3a Expansion of fixing belt axis direction

Surface state Driving time (h) 0 1 5 1 0 24 48 When a mark is printed on the printed image Fixing Production example 4-1 1 1 1 1 1 1 1 No generation Belt Production example 4-1 2 1 2a 3a 3a 3a 3a Not generated

In a fixing belt (Production Example 4-1) using a fluororesin tubular material (Production Example 2-6) as the surface material, the tensile elastic modulus and 5% tensile stress are both suitable values in the circumferential direction and axial direction. Even when the driving time is very long, the condition of the surface layer is good, indicating that it has durability enough to withstand long-term use. On the other hand, a fluororesin tube (Production Example 2-11), whose tensile modulus and 5% tensile stress do not show suitable values in the circumferential and axial directions, was used as the surface material. In the fixing roller (Preparation Examples 4-2), the state of the surface layer deteriorated when the driving time was relatively short. Industrial applicability

 Since the fluororesin tubular article of the present invention can highly suppress surface layer deformation and surface tearing of the fluororesin tubular article, various kinds of image fixing devices (particularly, high image quality and power consumption) can be used. It can be used to advantage for image fixing devices that require reduction, and for fixing rolls and fixing belts used in this image fixing device.

Claims

1. A tubular material containing a polytetrafluoroethylene-based fluororesin as a component,

 The maximum thickness is less than 20 // m,

 A fluororesin tubular material characterized by satisfying the following characteristics (1) and / or (2).

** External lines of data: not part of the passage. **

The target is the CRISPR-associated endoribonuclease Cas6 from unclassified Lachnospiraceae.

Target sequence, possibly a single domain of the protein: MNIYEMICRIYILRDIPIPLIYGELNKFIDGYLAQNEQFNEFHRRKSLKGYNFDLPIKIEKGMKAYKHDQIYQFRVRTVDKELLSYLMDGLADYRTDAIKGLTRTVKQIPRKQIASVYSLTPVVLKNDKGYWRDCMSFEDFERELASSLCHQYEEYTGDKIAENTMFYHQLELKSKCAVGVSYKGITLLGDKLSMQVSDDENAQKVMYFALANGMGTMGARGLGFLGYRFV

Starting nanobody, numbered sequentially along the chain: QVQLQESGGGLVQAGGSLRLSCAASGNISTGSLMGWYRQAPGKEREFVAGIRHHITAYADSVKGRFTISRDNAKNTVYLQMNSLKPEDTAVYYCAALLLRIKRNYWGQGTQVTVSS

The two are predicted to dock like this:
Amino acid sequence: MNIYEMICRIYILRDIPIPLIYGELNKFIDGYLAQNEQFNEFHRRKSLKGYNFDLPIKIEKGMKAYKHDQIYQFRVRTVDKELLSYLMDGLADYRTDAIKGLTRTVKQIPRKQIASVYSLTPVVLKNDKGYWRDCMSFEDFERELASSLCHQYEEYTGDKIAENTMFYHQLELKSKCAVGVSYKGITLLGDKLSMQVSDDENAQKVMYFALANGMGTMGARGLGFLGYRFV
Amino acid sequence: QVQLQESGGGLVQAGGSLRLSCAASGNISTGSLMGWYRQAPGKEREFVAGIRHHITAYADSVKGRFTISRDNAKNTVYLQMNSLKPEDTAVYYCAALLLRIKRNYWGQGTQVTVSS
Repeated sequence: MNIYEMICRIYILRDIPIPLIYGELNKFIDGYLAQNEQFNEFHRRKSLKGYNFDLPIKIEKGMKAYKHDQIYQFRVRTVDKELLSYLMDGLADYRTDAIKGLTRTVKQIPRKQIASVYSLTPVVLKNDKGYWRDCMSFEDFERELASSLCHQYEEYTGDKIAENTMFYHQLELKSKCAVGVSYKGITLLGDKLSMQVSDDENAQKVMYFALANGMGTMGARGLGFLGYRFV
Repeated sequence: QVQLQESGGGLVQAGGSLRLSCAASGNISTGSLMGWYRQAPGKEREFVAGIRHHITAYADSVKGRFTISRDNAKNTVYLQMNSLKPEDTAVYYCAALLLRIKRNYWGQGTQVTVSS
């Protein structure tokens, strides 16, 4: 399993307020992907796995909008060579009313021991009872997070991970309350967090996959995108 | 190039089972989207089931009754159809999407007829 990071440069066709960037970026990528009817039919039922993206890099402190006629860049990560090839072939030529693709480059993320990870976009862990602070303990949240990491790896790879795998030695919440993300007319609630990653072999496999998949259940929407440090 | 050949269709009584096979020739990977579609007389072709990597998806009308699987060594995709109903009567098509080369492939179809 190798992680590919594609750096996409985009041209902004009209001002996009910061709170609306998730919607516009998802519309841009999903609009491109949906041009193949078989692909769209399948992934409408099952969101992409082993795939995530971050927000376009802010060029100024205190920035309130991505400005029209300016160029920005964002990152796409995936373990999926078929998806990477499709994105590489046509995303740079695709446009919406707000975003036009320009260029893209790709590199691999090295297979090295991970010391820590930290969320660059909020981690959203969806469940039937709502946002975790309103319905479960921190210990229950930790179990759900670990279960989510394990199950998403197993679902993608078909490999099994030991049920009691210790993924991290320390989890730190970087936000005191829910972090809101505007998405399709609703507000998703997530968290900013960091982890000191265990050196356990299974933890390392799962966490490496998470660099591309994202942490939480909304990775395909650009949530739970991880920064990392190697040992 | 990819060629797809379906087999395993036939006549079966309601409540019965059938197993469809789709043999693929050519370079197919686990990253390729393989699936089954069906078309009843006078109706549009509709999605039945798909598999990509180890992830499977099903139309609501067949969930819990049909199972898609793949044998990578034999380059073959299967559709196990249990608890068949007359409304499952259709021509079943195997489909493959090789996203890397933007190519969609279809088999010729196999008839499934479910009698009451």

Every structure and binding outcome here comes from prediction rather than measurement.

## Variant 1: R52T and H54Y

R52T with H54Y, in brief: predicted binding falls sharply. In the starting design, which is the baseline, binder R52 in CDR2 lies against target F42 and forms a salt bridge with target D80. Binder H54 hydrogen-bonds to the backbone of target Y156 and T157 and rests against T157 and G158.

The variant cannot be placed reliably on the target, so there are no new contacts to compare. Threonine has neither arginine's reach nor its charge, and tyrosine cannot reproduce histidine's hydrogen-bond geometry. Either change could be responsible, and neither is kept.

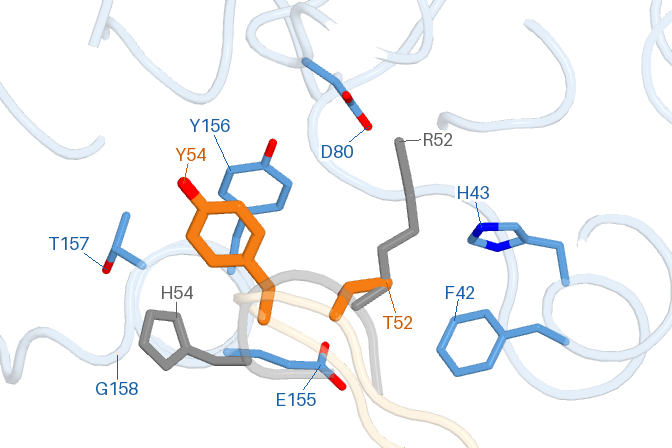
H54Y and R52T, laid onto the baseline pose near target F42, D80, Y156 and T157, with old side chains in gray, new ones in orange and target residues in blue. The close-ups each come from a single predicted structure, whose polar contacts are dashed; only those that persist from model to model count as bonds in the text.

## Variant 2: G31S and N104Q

(1) The tensile elastic modulus in the circumferential direction and in the tube axis direction is 90 ON / mm ² or more in both cases.

 of

(2) Tensile stress at 5% elongation in the circumferential direction and tube axis direction is 15 N / mm ² or more in both cases

 Secrecy

2. The above-mentioned fluororesin tubular material whose tensile elastic modulus in the circumferential direction and in the tube axis direction are both 90 O NZmm ² or more has a tensile elastic modulus of 500 N in any direction in plan view. The fluororesin tubular article according to claim 1, wherein the fluororesin tubular article is formed by winding and laminating a fluororesin thin film of not less than / mm ² twice or more.

3. circumferentially and 5% elongation at a tensile stress in the tube axis direction, the fluorine resin tubular article both at 1 5 N / mm ² or more, even 5% elongation for any direction in a plan view 2. The fluororesin tubular article according to claim 1, which is formed by winding and laminating a fluororesin thin film having a tensile stress of 2 ON mm ² or more at least twice.

 4. The fluororesin tubular article according to claim 1, wherein the tubular article has a surface roughness (R a) of 0.5 μηι or less.

 5. The fluororesin tubular article according to claim 1, wherein the tubular article has an inner surface subjected to a surface treatment for improving adhesiveness.

6. Having the fluororesin tubular material according to claim 1 in the surface layer A fixing roll characterized in that:

 7. A fixing belt having the fluororesin tubular material according to claim 1 in a surface layer.

 8. An image fixing device having the fixing roll according to claim 6.

 9. An image fixing device having the fixing belt according to claim 7.